***** Recorded data

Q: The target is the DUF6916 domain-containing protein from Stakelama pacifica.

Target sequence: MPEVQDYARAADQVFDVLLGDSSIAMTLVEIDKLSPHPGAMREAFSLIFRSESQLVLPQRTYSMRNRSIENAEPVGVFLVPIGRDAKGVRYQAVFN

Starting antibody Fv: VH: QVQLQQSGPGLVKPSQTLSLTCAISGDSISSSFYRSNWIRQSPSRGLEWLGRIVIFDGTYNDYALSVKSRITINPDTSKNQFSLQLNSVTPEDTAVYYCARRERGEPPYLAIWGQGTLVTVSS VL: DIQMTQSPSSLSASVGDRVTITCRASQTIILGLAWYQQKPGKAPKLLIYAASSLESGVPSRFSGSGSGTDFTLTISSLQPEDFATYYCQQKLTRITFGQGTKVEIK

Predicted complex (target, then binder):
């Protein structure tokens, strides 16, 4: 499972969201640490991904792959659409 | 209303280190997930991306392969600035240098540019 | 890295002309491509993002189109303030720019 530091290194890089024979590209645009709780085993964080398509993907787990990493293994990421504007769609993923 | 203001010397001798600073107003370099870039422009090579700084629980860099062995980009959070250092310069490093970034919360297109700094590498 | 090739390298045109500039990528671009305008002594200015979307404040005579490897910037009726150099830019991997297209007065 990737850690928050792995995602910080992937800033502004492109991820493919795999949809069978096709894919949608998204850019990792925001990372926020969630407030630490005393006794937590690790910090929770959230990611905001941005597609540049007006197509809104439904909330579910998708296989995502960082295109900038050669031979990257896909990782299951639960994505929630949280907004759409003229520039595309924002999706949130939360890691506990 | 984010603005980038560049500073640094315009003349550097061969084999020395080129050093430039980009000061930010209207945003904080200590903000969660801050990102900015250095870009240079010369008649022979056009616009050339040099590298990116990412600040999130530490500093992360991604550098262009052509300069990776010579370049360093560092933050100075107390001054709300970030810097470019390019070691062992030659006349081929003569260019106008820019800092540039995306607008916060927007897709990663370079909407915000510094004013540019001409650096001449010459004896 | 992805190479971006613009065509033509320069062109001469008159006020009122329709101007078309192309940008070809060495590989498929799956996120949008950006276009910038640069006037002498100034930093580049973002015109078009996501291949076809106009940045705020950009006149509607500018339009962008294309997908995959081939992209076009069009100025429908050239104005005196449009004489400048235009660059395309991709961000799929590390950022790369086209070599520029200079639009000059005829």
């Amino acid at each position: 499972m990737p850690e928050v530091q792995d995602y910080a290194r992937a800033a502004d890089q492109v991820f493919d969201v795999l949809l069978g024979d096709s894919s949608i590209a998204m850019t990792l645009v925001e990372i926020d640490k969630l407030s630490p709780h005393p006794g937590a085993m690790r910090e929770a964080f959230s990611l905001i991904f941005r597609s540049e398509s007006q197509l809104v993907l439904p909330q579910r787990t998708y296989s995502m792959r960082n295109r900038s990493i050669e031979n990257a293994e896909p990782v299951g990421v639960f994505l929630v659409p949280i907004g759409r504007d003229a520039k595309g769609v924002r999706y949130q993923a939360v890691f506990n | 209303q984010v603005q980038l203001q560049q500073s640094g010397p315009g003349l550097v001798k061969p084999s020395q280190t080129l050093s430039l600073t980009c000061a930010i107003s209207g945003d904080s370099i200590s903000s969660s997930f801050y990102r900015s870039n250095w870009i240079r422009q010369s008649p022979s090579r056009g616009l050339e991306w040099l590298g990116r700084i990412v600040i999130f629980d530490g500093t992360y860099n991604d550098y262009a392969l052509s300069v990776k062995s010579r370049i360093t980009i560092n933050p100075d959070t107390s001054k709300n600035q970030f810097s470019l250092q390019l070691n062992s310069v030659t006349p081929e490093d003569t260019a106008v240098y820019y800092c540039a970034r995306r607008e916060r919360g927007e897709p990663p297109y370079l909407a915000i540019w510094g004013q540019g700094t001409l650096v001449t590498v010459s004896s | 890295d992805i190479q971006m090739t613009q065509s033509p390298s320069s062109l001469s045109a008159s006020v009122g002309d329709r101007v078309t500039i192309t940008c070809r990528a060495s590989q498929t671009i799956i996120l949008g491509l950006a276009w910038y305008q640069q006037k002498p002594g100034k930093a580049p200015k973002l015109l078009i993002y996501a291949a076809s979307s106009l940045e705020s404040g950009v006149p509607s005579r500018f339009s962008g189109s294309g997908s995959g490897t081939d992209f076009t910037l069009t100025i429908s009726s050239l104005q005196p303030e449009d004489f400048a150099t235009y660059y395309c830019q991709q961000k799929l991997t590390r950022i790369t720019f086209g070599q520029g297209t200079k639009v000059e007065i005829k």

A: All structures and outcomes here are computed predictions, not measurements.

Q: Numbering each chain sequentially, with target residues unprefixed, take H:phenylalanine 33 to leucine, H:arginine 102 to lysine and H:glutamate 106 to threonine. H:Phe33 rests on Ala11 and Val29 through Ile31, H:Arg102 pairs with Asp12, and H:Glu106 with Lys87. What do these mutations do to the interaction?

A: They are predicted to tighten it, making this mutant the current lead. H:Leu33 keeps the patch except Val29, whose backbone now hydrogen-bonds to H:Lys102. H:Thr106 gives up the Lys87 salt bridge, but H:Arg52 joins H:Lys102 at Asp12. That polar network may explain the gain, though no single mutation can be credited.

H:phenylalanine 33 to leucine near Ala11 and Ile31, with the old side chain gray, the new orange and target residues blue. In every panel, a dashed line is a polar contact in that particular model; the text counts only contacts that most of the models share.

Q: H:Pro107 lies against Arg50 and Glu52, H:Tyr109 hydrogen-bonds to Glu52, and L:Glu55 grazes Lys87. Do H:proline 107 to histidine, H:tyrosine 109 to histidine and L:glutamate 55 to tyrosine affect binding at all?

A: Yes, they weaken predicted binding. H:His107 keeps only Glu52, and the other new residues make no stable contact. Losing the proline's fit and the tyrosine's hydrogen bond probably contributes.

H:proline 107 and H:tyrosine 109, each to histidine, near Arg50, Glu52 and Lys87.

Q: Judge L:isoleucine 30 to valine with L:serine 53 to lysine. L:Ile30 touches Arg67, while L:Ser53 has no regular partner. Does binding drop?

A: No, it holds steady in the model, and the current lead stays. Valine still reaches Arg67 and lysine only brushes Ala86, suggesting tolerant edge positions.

**********
***** Recorded data

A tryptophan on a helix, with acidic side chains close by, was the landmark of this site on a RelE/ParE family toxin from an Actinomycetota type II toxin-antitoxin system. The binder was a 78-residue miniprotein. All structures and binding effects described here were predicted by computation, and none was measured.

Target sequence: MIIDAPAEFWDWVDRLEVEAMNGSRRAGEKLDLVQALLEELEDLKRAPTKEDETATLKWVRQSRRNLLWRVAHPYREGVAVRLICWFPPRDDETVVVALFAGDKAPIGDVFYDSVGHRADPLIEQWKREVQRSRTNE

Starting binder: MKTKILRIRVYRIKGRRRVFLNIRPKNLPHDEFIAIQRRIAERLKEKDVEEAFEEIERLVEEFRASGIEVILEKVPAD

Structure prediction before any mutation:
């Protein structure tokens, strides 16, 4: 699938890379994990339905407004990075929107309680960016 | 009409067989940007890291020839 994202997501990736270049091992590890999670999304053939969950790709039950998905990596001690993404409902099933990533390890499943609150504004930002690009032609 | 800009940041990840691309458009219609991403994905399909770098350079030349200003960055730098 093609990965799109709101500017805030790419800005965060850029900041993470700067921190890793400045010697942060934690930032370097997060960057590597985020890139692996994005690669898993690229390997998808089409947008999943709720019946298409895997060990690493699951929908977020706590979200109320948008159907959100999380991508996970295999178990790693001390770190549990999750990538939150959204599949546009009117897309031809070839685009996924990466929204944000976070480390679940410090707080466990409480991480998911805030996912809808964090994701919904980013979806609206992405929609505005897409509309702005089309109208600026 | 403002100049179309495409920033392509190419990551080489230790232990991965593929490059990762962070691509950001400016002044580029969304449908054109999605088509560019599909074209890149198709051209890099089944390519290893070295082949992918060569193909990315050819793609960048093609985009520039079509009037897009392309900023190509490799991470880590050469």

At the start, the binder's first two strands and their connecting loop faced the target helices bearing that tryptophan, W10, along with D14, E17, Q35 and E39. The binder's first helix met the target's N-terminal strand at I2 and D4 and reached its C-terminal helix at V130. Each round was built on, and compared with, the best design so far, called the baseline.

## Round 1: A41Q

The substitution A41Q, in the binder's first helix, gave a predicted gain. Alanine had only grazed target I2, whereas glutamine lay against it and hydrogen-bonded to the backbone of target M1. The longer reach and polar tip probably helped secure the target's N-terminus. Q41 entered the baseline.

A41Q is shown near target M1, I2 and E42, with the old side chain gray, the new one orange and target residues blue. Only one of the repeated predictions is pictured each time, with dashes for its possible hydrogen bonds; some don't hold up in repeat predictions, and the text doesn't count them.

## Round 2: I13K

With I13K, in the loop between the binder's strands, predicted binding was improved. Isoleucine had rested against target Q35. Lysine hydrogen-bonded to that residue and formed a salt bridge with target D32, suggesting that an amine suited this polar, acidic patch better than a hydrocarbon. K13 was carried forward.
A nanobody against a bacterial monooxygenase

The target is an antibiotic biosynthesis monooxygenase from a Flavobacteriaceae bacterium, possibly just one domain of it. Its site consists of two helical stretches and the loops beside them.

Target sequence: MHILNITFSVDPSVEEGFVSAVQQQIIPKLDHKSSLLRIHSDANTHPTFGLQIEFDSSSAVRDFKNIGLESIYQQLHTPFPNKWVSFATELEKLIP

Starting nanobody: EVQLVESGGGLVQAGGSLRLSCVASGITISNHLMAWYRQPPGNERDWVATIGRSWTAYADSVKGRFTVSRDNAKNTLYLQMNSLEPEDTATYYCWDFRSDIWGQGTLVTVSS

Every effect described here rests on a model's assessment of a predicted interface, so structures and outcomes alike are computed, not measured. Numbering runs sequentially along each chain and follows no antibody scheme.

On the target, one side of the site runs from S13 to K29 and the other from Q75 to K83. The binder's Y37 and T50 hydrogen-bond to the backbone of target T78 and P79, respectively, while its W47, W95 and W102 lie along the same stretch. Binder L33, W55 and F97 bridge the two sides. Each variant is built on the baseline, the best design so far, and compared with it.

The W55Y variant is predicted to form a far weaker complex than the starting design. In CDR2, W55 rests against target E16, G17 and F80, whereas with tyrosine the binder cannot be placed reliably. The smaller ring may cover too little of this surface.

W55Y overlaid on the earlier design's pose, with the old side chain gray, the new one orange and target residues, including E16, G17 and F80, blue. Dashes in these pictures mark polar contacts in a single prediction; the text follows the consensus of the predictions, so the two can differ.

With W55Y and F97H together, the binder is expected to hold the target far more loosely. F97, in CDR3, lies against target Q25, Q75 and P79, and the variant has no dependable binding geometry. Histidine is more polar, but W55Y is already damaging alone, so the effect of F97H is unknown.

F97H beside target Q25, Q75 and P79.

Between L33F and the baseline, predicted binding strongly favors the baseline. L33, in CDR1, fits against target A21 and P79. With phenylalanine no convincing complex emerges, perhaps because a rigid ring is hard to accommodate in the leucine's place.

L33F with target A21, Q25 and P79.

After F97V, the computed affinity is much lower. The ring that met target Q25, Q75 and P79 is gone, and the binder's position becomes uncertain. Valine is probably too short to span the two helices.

**********
***** Recorded data

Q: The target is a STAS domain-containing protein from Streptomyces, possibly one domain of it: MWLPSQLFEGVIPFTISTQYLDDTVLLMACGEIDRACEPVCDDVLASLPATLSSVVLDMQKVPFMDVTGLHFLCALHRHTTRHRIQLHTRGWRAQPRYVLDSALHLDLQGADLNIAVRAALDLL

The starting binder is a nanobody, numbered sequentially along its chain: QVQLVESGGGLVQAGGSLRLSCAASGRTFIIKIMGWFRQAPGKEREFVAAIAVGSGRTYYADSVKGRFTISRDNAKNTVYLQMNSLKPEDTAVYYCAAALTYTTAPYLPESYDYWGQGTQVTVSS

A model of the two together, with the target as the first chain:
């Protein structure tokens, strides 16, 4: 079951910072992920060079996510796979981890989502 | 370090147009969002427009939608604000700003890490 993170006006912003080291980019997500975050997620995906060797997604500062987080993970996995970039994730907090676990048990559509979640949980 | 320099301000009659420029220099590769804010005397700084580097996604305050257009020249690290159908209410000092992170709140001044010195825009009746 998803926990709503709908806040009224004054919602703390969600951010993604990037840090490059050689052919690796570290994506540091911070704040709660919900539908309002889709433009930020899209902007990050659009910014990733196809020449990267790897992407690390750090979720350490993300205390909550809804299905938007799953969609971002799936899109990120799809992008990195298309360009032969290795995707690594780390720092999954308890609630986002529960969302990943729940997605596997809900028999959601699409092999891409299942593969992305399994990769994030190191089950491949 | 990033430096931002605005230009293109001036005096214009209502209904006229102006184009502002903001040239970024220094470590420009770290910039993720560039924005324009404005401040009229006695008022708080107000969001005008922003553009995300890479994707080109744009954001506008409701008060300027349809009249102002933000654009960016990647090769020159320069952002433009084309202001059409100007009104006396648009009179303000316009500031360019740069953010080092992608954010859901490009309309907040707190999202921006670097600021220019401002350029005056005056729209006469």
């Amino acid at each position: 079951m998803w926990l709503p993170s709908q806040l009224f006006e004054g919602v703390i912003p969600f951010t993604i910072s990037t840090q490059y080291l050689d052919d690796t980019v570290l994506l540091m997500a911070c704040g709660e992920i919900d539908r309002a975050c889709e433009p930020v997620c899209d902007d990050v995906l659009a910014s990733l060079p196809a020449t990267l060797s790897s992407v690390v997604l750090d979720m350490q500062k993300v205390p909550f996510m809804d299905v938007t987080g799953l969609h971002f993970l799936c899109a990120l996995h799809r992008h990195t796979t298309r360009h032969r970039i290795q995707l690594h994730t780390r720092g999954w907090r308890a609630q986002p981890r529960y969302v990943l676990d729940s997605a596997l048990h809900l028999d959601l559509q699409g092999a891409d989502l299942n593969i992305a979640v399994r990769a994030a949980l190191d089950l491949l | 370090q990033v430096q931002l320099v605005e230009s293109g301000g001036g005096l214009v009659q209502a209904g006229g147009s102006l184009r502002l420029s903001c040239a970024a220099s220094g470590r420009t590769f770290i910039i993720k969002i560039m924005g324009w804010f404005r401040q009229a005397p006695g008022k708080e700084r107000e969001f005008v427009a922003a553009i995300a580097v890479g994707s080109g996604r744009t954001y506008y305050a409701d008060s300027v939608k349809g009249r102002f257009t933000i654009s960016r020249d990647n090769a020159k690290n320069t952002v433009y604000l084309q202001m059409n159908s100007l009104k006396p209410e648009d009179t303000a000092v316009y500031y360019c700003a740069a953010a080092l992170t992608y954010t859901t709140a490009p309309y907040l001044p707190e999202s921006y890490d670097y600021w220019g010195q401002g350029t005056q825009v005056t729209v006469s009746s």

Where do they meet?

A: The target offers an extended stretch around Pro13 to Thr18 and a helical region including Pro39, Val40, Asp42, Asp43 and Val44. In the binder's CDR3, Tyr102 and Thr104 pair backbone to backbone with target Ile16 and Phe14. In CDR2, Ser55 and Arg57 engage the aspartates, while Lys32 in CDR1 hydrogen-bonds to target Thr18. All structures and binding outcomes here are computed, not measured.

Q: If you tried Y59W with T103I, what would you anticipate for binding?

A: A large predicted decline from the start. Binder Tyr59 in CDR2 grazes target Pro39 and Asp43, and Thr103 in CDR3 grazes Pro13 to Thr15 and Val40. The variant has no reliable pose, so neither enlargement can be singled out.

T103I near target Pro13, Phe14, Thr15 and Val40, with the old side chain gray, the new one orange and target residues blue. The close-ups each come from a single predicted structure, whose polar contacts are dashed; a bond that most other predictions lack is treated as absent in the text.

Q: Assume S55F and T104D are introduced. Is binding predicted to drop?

**********

> _Problem to solve_
Retype only the lines above between the line with "With W55Y and" and the line with "L33F with target A21, Q25 and P79.", counting those two lines as well, and keep every character as it is.

> _Output for this task_
With W55Y and F97H together, the binder is expected to hold the target far more loosely. F97, in CDR3, lies against target Q25, Q75 and P79, and the variant has no dependable binding geometry. Histidine is more polar, but W55Y is already damaging alone, so the effect of F97H is unknown.

F97H beside target Q25, Q75 and P79.

Between L33F and the baseline, predicted binding strongly favors the baseline. L33, in CDR1, fits against target A21 and P79. With phenylalanine no convincing complex emerges, perhaps because a rigid ring is hard to accommodate in the leucine's place.

L33F with target A21, Q25 and P79.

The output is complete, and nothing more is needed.